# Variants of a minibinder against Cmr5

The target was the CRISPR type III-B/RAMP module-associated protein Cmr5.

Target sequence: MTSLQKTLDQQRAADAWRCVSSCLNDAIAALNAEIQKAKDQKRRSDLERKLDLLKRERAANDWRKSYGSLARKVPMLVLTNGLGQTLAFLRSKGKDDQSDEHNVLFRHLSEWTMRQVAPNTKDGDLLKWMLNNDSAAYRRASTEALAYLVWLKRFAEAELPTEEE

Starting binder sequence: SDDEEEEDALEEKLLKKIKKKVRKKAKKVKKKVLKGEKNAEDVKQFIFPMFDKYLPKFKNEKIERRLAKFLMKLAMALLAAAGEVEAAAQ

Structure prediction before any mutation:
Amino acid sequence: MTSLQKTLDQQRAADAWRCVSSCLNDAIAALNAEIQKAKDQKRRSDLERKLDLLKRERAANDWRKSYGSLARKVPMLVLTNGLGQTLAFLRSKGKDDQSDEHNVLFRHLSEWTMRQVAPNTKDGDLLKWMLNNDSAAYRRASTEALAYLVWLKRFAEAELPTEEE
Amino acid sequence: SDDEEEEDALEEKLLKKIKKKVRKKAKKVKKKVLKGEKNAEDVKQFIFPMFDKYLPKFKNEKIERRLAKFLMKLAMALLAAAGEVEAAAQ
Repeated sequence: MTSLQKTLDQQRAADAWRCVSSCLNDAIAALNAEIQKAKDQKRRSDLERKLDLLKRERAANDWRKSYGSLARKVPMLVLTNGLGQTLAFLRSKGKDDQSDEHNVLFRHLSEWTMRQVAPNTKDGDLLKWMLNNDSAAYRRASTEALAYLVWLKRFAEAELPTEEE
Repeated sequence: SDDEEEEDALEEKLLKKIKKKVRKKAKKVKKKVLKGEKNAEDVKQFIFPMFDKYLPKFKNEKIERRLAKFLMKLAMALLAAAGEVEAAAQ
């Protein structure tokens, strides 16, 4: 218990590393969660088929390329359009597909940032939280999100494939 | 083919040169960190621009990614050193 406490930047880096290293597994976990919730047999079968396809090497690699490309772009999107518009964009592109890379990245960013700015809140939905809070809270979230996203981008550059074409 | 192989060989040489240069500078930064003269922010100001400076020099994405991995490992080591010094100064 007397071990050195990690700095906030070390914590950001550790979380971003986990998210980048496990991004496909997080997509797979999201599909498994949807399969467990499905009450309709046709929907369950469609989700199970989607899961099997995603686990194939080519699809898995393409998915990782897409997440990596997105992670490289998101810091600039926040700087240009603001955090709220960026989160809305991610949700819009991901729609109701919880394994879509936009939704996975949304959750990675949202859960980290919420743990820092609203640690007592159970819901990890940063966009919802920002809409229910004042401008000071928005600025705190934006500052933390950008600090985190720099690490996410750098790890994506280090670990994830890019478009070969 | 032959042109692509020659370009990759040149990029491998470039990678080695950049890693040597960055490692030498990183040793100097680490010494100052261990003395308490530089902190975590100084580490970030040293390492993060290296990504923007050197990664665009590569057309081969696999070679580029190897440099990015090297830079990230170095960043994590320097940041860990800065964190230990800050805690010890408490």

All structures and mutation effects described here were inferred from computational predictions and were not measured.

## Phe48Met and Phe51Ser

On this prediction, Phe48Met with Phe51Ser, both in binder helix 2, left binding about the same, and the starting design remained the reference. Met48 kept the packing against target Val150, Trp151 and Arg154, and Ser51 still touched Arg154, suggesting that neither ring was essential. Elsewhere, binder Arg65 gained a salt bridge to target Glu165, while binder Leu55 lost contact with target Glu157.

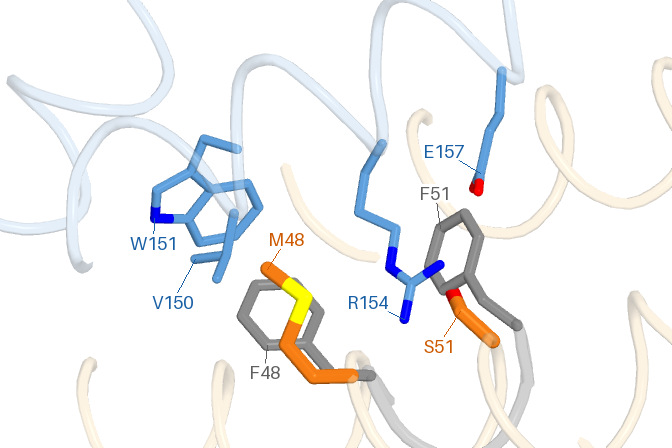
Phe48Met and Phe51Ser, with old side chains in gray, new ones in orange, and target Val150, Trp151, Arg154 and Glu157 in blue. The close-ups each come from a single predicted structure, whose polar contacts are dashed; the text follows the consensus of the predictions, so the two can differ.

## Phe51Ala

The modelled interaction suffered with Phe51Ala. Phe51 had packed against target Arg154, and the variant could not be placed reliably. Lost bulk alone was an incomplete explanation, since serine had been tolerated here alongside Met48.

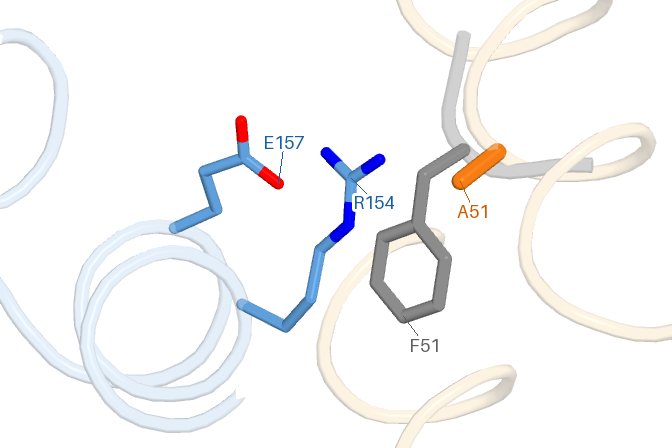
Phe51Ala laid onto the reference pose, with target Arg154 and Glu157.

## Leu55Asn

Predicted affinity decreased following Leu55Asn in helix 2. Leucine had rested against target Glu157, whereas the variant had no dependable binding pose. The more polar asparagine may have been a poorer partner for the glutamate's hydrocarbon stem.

* What you are asked to do: Every line of the data above is to be set down word for word, with the pictures left out.

* Exercise solution:
# Variants of a minibinder against Cmr5

The target was the CRISPR type III-B/RAMP module-associated protein Cmr5.

Target sequence: MTSLQKTLDQQRAADAWRCVSSCLNDAIAALNAEIQKAKDQKRRSDLERKLDLLKRERAANDWRKSYGSLARKVPMLVLTNGLGQTLAFLRSKGKDDQSDEHNVLFRHLSEWTMRQVAPNTKDGDLLKWMLNNDSAAYRRASTEALAYLVWLKRFAEAELPTEEE

Starting binder sequence: SDDEEEEDALEEKLLKKIKKKVRKKAKKVKKKVLKGEKNAEDVKQFIFPMFDKYLPKFKNEKIERRLAKFLMKLAMALLAAAGEVEAAAQ

Structure prediction before any mutation:
Amino acid sequence: MTSLQKTLDQQRAADAWRCVSSCLNDAIAALNAEIQKAKDQKRRSDLERKLDLLKRERAANDWRKSYGSLARKVPMLVLTNGLGQTLAFLRSKGKDDQSDEHNVLFRHLSEWTMRQVAPNTKDGDLLKWMLNNDSAAYRRASTEALAYLVWLKRFAEAELPTEEE
Amino acid sequence: SDDEEEEDALEEKLLKKIKKKVRKKAKKVKKKVLKGEKNAEDVKQFIFPMFDKYLPKFKNEKIERRLAKFLMKLAMALLAAAGEVEAAAQ
Repeated sequence: MTSLQKTLDQQRAADAWRCVSSCLNDAIAALNAEIQKAKDQKRRSDLERKLDLLKRERAANDWRKSYGSLARKVPMLVLTNGLGQTLAFLRSKGKDDQSDEHNVLFRHLSEWTMRQVAPNTKDGDLLKWMLNNDSAAYRRASTEALAYLVWLKRFAEAELPTEEE
Repeated sequence: SDDEEEEDALEEKLLKKIKKKVRKKAKKVKKKVLKGEKNAEDVKQFIFPMFDKYLPKFKNEKIERRLAKFLMKLAMALLAAAGEVEAAAQ
């Protein structure tokens, strides 16, 4: 218990590393969660088929390329359009597909940032939280999100494939 | 083919040169960190621009990614050193 406490930047880096290293597994976990919730047999079968396809090497690699490309772009999107518009964009592109890379990245960013700015809140939905809070809270979230996203981008550059074409 | 192989060989040489240069500078930064003269922010100001400076020099994405991995490992080591010094100064 007397071990050195990690700095906030070390914590950001550790979380971003986990998210980048496990991004496909997080997509797979999201599909498994949807399969467990499905009450309709046709929907369950469609989700199970989607899961099997995603686990194939080519699809898995393409998915990782897409997440990596997105992670490289998101810091600039926040700087240009603001955090709220960026989160809305991610949700819009991901729609109701919880394994879509936009939704996975949304959750990675949202859960980290919420743990820092609203640690007592159970819901990890940063966009919802920002809409229910004042401008000071928005600025705190934006500052933390950008600090985190720099690490996410750098790890994506280090670990994830890019478009070969 | 032959042109692509020659370009990759040149990029491998470039990678080695950049890693040597960055490692030498990183040793100097680490010494100052261990003395308490530089902190975590100084580490970030040293390492993060290296990504923007050197990664665009590569057309081969696999070679580029190897440099990015090297830079990230170095960043994590320097940041860990800065964190230990800050805690010890408490």

All structures and mutation effects described here were inferred from computational predictions and were not measured.

## Phe48Met and Phe51Ser

On this prediction, Phe48Met with Phe51Ser, both in binder helix 2, left binding about the same, and the starting design remained the reference. Met48 kept the packing against target Val150, Trp151 and Arg154, and Ser51 still touched Arg154, suggesting that neither ring was essential. Elsewhere, binder Arg65 gained a salt bridge to target Glu165, while binder Leu55 lost contact with target Glu157.

Phe48Met and Phe51Ser, with old side chains in gray, new ones in orange, and target Val150, Trp151, Arg154 and Glu157 in blue. The close-ups each come from a single predicted structure, whose polar contacts are dashed; the text follows the consensus of the predictions, so the two can differ.

## Phe51Ala

The modelled interaction suffered with Phe51Ala. Phe51 had packed against target Arg154, and the variant could not be placed reliably. Lost bulk alone was an incomplete explanation, since serine had been tolerated here alongside Met48.

Phe51Ala laid onto the reference pose, with target Arg154 and Glu157.

## Leu55Asn

Predicted affinity decreased following Leu55Asn in helix 2. Leucine had rested against target Glu157, whereas the variant had no dependable binding pose. The more polar asparagine may have been a poorer partner for the glutamate's hydrocarbon stem.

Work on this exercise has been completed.